Add to that the increase rather than reduction in first major cardiovascular events associated with torcetrapib which successfully increased HDL and reduced LDL. Another nail in the coffin also comes with torcetrapib which despite increasing HDL and reducing LDL failed to reduce atheroma volume.

It seems that large swaths of the cholesterol theory need to be revised and updated to account for this new data. While we wait for this new hypothesis it is important to reevaluate all of the conclusions and health recommendations we make based on intermediate end-points rather than on clinical outcomes. The primary health recommendations that I have in my sites are dietary. Low fat diets have repeatedly failed studies on endpoints and are propagated on their ability to improve the lipid profiles. Well, both ezetimibe and torcetrapib improve the lipid profiles and do little else of benefit to patients.

From a 2002 JAMA review:

In the Minnesota Coronary Survey,51 cardiovascular events were not significantly reduced by a high-polyunsaturated-fat diet despite a decrease in serum cholesterol, but the mean duration of dietary intervention was only about 1 year. Two secondary prevention trials testing the approach of total fat reduction did not find a significant reduction in serum cholesterol or CHD events.5253

A more recent reveiw from Circulation comes to a similar conclusion. It reminds me of a NYT magazine article about the Atkins diet. This wonderful article has a section that looks at the lack of correlation between Heart Healthy diets and actually reducing cardiac events.

It began in January 1977, when a Senate committee led by George McGovern published its ”Dietary Goals for the United States,” advising that Americans significantly curb their fat intake to abate an epidemic of ”killer diseases” supposedly sweeping the country. It peaked in late 1984, when the National Institutes of Health officially recommended that all Americans over the age of 2 eat less fat. By that time, fat had become ”this greasy killer” in the memorable words of the Center for Science in the Public Interest, and the model American breakfast of eggs and bacon was well on its way to becoming a bowl of Special K with low-fat milk, a glass of orange juice and toast, hold the butter — a dubious feast of refined carbohydrates.

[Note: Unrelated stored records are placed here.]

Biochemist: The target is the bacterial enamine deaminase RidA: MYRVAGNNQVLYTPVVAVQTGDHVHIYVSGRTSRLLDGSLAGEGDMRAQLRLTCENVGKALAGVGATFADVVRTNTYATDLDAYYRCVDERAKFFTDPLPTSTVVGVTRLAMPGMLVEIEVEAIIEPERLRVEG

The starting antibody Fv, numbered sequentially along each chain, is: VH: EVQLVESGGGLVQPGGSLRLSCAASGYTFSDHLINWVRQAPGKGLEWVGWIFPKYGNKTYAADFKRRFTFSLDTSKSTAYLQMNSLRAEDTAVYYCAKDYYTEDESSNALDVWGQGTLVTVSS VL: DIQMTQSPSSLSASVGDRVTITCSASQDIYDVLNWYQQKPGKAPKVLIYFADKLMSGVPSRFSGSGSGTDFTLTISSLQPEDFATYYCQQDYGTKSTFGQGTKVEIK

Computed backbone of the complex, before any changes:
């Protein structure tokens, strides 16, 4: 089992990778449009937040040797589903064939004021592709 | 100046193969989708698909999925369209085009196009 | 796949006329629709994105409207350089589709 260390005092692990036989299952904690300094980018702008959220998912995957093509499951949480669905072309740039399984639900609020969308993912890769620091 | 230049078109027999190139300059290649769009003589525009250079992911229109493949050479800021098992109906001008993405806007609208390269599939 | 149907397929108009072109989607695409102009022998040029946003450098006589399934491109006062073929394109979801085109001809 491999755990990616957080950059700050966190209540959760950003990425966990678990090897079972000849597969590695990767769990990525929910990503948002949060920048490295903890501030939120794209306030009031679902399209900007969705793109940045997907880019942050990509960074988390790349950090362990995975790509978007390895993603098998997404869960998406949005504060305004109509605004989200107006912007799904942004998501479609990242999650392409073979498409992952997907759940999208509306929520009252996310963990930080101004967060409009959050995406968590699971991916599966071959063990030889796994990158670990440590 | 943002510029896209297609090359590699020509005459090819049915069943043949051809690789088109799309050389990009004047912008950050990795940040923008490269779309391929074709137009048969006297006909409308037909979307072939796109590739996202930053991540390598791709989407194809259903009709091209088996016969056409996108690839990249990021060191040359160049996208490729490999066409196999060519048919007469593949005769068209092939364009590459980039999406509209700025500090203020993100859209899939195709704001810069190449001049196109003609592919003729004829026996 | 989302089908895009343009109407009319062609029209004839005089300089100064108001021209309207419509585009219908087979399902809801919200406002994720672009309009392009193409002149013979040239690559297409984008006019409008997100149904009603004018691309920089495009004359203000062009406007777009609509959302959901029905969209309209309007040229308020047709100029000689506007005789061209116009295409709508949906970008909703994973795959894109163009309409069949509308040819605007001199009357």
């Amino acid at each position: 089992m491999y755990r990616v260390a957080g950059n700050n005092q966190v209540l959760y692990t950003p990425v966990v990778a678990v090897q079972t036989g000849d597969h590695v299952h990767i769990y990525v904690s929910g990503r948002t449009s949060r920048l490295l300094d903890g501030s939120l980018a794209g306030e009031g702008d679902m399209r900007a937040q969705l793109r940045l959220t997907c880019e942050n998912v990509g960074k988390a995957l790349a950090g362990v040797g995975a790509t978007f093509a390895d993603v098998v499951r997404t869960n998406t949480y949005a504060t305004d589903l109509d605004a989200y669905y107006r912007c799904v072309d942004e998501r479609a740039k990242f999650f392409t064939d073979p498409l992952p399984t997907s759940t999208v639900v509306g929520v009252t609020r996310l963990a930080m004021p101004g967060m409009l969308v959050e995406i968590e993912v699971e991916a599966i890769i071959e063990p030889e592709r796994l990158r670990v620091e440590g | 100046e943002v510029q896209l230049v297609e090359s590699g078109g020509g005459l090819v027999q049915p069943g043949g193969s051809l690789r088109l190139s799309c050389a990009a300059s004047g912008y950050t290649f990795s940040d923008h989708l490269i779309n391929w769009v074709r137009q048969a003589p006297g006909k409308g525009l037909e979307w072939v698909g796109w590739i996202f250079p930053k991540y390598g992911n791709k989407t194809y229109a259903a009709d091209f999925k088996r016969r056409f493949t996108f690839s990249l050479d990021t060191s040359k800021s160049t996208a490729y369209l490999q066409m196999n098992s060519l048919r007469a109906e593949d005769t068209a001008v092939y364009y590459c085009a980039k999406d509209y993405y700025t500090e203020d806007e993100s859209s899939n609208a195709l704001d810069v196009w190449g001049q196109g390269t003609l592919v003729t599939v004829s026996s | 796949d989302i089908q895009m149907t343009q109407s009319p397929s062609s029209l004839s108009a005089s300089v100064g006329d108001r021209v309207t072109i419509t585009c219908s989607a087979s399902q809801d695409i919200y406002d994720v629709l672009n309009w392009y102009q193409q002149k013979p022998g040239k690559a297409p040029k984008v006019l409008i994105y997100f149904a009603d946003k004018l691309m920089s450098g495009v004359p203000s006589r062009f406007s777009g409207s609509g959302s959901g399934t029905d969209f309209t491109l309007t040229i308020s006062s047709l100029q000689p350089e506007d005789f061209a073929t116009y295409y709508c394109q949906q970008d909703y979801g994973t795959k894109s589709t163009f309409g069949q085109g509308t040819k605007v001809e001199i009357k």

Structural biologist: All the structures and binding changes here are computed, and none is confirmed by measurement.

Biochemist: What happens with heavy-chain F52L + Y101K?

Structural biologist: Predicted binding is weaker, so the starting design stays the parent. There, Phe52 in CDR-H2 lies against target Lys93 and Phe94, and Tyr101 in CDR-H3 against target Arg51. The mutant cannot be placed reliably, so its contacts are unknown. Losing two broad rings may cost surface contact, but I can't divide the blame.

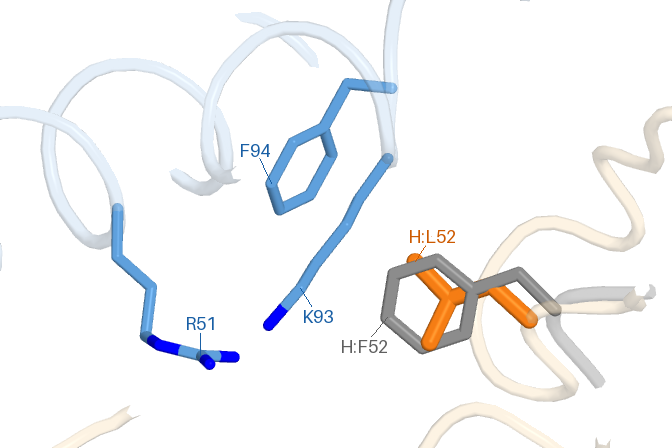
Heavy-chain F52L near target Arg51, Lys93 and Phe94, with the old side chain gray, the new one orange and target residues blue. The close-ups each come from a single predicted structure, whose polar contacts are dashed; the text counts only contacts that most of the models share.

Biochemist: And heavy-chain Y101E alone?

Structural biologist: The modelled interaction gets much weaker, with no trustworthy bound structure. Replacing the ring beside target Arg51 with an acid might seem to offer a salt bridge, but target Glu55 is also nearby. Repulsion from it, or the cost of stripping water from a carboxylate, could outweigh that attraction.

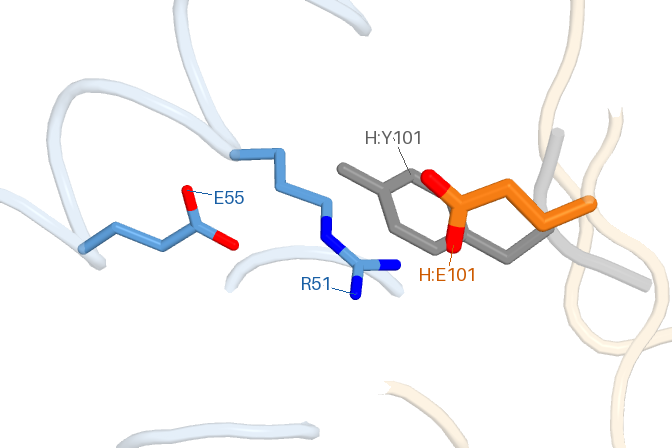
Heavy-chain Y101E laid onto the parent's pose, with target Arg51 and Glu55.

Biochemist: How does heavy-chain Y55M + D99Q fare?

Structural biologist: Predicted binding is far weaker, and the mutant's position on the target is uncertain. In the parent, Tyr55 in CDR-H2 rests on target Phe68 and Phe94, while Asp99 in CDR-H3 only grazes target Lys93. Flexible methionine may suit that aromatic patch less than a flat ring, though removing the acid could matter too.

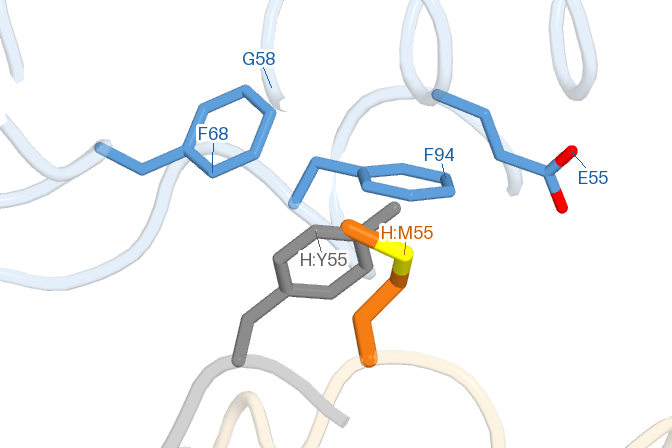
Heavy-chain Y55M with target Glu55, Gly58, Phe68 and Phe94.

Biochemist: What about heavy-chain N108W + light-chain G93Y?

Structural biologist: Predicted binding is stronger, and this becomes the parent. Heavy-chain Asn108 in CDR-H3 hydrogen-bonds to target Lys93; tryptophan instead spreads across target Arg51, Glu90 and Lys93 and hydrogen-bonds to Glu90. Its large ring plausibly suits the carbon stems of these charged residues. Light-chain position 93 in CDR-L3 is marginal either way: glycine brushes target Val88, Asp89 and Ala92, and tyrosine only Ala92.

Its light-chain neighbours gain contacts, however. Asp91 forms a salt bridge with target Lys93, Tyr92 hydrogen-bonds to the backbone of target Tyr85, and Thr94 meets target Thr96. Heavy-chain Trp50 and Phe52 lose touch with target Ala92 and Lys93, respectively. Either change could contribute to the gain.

In the intervening years, the N.I.H. spent several hundred million dollars trying to demonstrate a connection between eating fat and getting heart disease and, despite what we might think, it failed. Five major studies revealed no such link. A sixth, however, costing well over $100 million alone, concluded that reducing cholesterol by drug therapy could prevent heart disease. The N.I.H. administrators then made a leap of faith. Basil Rifkind, who oversaw the relevant trials for the N.I.H., described their logic this way: they had failed to demonstrate at great expense that eating less fat had any health benefits. But if a cholesterol-lowering drug could prevent heart attacks, then a low-fat, cholesterol-lowering diet should do the same. ”It’s an imperfect world,” Rifkind told me. ”The data that would be definitive is ungettable, so you do your best with what is available.”